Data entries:
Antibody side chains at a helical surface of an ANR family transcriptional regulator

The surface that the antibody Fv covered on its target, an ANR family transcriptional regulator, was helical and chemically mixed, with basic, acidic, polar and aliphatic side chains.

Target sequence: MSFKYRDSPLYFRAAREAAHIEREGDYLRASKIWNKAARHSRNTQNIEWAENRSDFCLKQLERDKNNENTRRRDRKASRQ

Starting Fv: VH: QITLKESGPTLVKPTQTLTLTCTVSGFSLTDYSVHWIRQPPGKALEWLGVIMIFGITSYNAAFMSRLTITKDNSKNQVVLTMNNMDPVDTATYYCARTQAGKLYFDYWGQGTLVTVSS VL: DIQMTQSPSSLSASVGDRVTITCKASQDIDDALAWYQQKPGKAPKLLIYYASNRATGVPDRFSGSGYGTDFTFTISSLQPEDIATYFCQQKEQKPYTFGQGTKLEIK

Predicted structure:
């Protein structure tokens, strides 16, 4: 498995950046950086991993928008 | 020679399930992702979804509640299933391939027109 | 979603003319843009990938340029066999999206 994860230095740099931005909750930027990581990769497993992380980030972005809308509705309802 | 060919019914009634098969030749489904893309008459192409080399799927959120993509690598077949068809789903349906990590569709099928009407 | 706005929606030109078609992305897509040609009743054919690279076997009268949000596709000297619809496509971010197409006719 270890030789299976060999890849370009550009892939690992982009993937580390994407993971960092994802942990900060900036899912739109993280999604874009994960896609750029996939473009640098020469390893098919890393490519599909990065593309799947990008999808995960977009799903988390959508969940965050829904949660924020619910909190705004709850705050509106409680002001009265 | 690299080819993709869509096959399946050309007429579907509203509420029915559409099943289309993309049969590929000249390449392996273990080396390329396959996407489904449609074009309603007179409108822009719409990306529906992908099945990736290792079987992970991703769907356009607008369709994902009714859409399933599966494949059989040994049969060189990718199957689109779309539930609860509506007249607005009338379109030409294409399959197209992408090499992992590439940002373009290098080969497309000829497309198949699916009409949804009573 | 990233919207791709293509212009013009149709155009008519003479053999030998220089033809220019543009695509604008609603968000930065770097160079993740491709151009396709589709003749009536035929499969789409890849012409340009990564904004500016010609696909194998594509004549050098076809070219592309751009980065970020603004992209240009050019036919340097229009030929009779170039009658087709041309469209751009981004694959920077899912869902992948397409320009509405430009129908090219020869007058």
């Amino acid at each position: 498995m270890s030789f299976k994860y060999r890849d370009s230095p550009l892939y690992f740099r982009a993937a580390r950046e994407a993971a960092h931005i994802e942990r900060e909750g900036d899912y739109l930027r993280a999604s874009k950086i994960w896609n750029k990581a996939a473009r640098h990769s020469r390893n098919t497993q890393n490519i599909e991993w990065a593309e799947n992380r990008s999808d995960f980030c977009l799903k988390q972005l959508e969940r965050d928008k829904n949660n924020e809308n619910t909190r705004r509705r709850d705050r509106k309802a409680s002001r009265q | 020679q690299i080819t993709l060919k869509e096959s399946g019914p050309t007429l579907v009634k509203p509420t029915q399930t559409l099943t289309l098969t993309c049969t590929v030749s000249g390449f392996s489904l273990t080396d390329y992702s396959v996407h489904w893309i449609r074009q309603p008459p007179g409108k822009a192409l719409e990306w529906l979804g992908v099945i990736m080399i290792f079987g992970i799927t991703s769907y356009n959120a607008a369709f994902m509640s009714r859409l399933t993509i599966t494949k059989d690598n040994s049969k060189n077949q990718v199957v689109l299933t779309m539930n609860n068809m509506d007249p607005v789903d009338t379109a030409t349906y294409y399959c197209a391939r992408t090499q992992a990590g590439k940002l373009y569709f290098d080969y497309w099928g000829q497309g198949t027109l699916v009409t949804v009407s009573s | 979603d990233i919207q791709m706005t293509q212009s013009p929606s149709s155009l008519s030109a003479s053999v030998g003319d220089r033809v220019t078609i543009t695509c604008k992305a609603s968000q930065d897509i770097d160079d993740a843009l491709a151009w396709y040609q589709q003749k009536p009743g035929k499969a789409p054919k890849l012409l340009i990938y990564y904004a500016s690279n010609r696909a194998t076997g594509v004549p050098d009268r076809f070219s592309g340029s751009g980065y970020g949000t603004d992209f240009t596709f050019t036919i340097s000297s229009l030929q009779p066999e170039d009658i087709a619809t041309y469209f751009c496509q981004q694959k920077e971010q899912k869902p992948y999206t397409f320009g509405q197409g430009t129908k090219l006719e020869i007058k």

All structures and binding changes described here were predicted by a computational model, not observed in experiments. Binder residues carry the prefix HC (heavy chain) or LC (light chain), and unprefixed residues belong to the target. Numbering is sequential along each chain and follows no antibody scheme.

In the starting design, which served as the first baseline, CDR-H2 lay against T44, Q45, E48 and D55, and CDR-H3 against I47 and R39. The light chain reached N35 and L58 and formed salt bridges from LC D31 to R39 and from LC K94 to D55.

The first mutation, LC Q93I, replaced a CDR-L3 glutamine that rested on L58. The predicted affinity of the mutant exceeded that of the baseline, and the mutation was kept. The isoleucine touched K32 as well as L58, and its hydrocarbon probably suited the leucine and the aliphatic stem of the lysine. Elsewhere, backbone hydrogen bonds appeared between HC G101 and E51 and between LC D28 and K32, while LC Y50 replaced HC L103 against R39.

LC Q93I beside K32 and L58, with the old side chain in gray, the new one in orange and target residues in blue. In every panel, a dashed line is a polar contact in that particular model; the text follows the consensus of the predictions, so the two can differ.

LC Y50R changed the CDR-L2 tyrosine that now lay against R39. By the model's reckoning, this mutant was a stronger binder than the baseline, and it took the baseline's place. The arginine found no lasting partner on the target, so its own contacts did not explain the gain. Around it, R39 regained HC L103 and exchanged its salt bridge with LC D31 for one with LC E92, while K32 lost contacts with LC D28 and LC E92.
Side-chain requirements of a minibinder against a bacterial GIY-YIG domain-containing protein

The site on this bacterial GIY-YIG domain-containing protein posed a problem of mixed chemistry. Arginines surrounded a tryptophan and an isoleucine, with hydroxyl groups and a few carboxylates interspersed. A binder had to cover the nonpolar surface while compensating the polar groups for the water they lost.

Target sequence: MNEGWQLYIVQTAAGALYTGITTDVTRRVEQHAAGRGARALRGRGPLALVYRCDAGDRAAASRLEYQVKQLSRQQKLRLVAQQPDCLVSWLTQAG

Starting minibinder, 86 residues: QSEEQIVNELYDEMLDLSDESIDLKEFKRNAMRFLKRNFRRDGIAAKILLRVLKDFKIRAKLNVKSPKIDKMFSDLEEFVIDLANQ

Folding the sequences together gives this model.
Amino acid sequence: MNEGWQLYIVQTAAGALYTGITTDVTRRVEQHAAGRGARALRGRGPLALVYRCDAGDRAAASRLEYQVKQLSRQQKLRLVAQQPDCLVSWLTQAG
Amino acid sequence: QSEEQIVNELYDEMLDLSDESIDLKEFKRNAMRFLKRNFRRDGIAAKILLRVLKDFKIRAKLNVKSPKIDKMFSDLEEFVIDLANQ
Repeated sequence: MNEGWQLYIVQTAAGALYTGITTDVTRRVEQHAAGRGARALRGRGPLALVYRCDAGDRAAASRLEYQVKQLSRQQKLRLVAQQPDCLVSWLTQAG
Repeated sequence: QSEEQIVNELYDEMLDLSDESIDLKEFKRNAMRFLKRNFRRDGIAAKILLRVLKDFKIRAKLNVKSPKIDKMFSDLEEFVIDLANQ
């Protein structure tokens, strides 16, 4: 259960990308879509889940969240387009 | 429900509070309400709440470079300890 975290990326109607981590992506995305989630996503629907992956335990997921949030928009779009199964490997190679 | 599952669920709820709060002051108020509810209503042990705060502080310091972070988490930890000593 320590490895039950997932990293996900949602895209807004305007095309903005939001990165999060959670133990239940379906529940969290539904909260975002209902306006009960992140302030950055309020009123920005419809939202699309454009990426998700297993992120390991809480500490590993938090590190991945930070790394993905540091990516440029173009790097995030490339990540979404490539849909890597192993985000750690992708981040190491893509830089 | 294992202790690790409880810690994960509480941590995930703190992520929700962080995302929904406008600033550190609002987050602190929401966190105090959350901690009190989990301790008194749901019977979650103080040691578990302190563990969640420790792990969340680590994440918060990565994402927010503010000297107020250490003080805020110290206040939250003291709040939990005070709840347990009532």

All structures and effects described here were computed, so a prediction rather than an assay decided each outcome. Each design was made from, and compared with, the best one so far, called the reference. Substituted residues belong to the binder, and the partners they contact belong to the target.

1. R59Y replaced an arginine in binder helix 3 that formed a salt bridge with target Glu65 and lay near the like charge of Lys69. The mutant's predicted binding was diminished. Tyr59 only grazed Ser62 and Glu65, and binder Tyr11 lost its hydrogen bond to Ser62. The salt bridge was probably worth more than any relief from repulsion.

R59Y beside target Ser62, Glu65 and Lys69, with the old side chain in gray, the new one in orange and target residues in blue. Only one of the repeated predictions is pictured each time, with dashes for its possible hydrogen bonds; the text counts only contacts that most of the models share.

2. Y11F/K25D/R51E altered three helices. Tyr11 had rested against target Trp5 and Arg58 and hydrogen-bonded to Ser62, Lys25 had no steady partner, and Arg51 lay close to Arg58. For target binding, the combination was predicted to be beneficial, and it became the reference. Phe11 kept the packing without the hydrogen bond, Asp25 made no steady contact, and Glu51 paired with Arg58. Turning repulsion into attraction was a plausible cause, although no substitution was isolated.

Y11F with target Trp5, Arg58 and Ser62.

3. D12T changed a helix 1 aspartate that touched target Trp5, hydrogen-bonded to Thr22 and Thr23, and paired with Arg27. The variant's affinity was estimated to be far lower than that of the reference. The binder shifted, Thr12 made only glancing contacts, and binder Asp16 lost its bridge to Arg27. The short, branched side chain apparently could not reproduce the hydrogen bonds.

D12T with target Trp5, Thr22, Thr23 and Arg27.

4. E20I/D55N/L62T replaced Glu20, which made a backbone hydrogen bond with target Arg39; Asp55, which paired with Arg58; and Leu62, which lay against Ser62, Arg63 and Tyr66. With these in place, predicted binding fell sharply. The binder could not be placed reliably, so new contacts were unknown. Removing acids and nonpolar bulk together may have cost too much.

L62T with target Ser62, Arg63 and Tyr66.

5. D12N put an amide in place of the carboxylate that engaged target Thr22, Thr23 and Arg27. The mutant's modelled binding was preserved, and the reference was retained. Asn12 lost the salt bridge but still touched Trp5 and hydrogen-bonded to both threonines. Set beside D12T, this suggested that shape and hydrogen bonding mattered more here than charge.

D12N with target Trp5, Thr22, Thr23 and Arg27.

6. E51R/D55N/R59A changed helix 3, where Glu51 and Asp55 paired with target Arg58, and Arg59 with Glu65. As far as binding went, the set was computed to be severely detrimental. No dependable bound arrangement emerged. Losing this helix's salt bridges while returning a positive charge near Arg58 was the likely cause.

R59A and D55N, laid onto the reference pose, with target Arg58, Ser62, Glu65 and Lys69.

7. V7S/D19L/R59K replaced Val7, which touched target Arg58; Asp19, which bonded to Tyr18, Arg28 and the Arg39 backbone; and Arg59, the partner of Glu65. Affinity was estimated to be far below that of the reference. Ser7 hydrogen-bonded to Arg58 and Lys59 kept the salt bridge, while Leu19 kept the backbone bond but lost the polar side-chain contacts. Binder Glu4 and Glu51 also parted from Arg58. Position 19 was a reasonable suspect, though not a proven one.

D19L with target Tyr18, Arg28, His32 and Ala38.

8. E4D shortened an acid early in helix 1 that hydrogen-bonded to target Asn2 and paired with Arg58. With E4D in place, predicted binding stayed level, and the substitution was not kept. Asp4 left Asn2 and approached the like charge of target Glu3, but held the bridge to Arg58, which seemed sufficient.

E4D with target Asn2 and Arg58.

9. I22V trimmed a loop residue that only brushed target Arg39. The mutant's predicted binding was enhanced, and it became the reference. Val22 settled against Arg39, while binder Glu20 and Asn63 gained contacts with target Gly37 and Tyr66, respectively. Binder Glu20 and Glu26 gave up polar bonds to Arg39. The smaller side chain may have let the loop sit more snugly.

◆ **What is required**
Your answer must consist solely of the lines above between the line holding "3. D12T changed" and the line holding "4. E20I/D55N/L62T replaced", inclusive, copied exactly.

◆ **Written answer**
3. D12T changed a helix 1 aspartate that touched target Trp5, hydrogen-bonded to Thr22 and Thr23, and paired with Arg27. The variant's affinity was estimated to be far lower than that of the reference. The binder shifted, Thr12 made only glancing contacts, and binder Asp16 lost its bridge to Arg27. The short, branched side chain apparently could not reproduce the hydrogen bonds.

D12T with target Trp5, Thr22, Thr23 and Arg27.

4. E20I/D55N/L62T replaced Glu20, which made a backbone hydrogen bond with target Arg39; Asp55, which paired with Arg58; and Leu62, which lay against Ser62, Arg63 and Tyr66. With these in place, predicted binding fell sharply. The binder could not be placed reliably, so new contacts were unknown. Removing acids and nonpolar bulk together may have cost too much.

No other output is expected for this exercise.